International career
- Years: Team / Apps / (Points)
- 1997–2001: England / 36 / (50)
- 2001: Lions / 3 / (0)

= Matt Perry =

British Lions & England international rugby union player

Matthew Brendan Perry (born 27 January 1977 in Bath, Somerset) is an English former rugby union player who played fullback for Bath. He played internationally for England and the British & Irish Lions.

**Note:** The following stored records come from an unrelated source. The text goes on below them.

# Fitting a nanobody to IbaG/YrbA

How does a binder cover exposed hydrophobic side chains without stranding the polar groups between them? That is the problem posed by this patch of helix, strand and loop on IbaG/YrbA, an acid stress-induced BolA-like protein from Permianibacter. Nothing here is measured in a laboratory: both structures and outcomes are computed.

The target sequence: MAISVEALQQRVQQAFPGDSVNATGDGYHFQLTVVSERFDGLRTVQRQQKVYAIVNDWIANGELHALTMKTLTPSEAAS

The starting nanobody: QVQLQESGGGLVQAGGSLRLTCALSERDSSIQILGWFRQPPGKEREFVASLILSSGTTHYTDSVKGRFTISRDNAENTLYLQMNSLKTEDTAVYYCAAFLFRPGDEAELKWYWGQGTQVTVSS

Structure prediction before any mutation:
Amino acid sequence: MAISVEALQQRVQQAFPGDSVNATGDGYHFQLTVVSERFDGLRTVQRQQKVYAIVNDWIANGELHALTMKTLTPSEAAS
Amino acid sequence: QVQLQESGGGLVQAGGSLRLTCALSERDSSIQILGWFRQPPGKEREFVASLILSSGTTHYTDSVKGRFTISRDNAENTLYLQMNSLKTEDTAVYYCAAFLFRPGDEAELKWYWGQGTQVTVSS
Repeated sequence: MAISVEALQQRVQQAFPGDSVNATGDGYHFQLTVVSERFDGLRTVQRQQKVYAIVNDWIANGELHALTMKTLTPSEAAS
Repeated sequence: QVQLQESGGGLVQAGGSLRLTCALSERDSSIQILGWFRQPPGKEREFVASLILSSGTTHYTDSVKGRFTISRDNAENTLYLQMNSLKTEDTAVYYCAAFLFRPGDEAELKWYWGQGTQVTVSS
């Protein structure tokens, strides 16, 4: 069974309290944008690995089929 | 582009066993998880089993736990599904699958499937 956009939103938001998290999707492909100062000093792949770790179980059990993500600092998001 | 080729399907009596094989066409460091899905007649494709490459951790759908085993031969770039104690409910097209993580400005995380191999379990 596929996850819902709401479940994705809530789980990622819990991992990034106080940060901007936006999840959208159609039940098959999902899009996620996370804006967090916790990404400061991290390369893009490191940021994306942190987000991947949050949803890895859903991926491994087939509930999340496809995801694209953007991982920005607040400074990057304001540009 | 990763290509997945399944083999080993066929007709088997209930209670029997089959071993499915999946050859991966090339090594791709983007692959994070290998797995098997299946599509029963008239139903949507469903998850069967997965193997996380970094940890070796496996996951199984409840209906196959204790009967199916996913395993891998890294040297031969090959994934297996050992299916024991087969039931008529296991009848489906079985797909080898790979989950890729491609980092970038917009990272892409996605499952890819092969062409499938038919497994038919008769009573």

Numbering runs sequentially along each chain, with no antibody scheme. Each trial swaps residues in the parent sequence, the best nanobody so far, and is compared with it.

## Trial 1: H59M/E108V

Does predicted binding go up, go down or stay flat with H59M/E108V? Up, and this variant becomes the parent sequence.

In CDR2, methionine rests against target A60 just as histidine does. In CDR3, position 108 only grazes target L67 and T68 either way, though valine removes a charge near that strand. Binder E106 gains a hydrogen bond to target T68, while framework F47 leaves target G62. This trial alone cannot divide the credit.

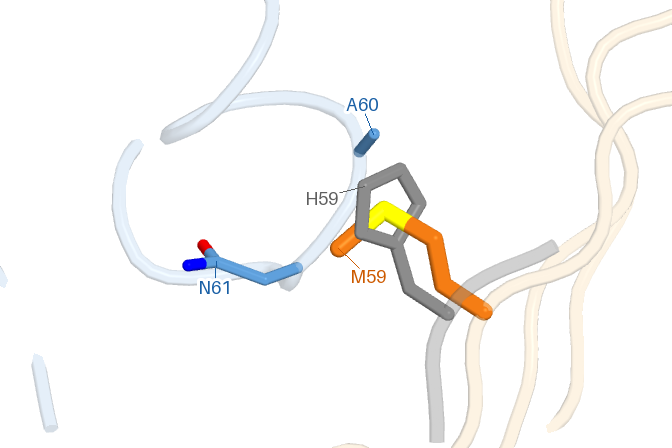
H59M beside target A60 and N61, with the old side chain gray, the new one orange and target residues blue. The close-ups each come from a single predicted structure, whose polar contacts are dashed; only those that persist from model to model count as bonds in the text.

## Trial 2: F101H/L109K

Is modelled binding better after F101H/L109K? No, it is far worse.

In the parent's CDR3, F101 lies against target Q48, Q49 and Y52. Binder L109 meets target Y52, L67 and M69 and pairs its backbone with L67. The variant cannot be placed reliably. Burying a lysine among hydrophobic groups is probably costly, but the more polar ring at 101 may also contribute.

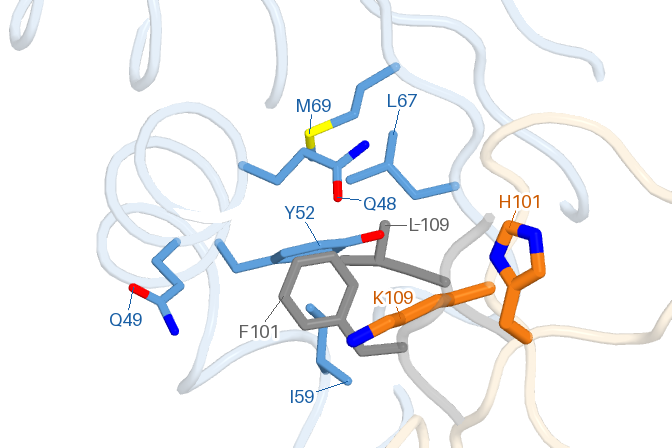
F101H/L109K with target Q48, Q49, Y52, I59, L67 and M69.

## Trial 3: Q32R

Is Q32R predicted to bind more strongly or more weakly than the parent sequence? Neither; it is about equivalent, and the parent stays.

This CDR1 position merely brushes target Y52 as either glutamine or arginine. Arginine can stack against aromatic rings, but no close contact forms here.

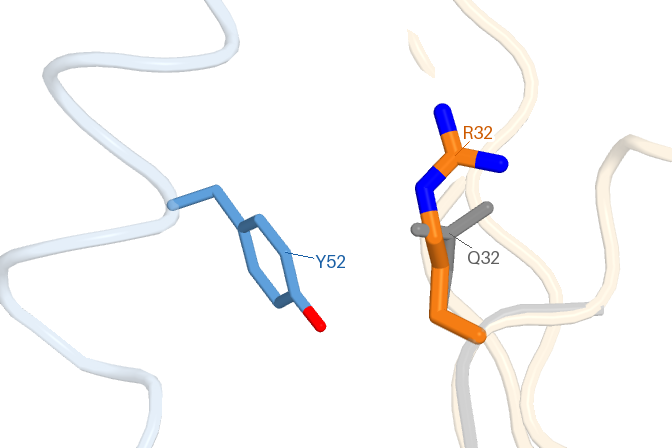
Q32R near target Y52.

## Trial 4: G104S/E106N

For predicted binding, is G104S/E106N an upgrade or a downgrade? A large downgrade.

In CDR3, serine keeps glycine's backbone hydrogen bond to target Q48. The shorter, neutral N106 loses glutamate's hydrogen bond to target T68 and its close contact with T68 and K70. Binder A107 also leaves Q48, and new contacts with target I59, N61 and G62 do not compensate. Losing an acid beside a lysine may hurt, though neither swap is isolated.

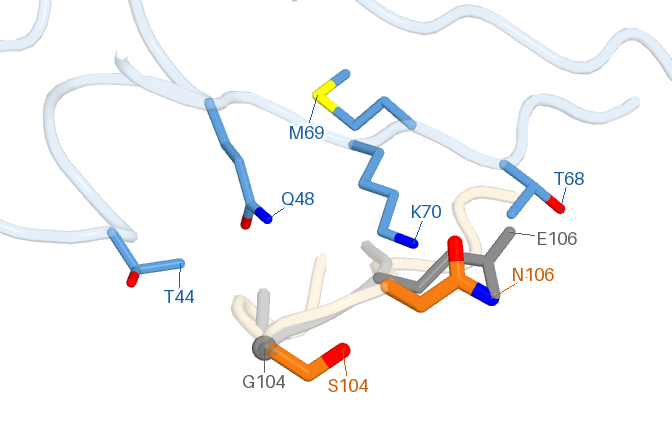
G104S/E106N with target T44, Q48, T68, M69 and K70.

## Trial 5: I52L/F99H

==Youth and early career==
A cricketer, at Millfield School Perry captained a side including Ben Hollioake, later an England international. He made his debut for Bath's first team towards the end of the amateur era in December 1995. Perry went to South Africa to play for the Durban Crusaders' under-21 side for four months in 1996. This caused him to give up a place at University College, Cardiff. On returning to the UK, Perry rejoined Bath. He played 221 times for the club before retiring in 2007. He played in eight of Bath's nine matches in their winning 1997–98 Heineken Cup campaign, being omitted only from the final against Brive in Bordeaux in favour of Jon Callard, where he was named as a replacement.

==England rugby==
England coach Clive Woodward, selected Perry for his first match in charge against Australia in the autumn 1997. Perry was awarded Man of the Match on his debut. In the Rugby Football Union's 1997/98 awards, Perry was recognised as the young player of the year.

In 1998, Perry went on England's "Tour to Hell" of Australia, New Zealand and South Africa. During the 76–0 defeat by Australia, he played out of position at centre. He was part of England's squad for the 1999 Rugby World Cup.

Aged 23, Perry beat Jonathan Webb's record to become England's most capped full back with 35 caps in the position, a record that has since been overtaken by Mike Brown. He went on to score 10 tries for England. A back injury saw him dropped from the England squad for Iain Balshaw; he later made way for both Jason Robinson and Josh Lewsey. Perry made his last appearance for the England senior team in 2001 when he played against France. Perry subsequently went on the 2001 British & Irish Lions tour to Australia, playing in all three tests.

==Later career==
Perry continued to play for Bath after his final England appearance, but was plagued by injuries. He was forced to withdraw from the 2004 Zurich Premiership final due to a calf strain sustained in the pre-match warm-up.

==Retirement==
A bulging disc in Perry's back resulted in spasms and sciatic damage in his left leg, and he retired from playing rugby on 27 March 2007. On ending his rugby career, he was reported to be joining a consultancy company. He is the founder and director of the company Transition 15.

==Family==
Perry's father Brendan and grandfather Idris also played for Bath. One of Perry's grandmothers was from the town of Ballyhaunis in County Mayo, Ireland. He has two sons.

==Charitable support==
Perry is the ambassador of Wiltshire and Bath Air Ambulance Charity.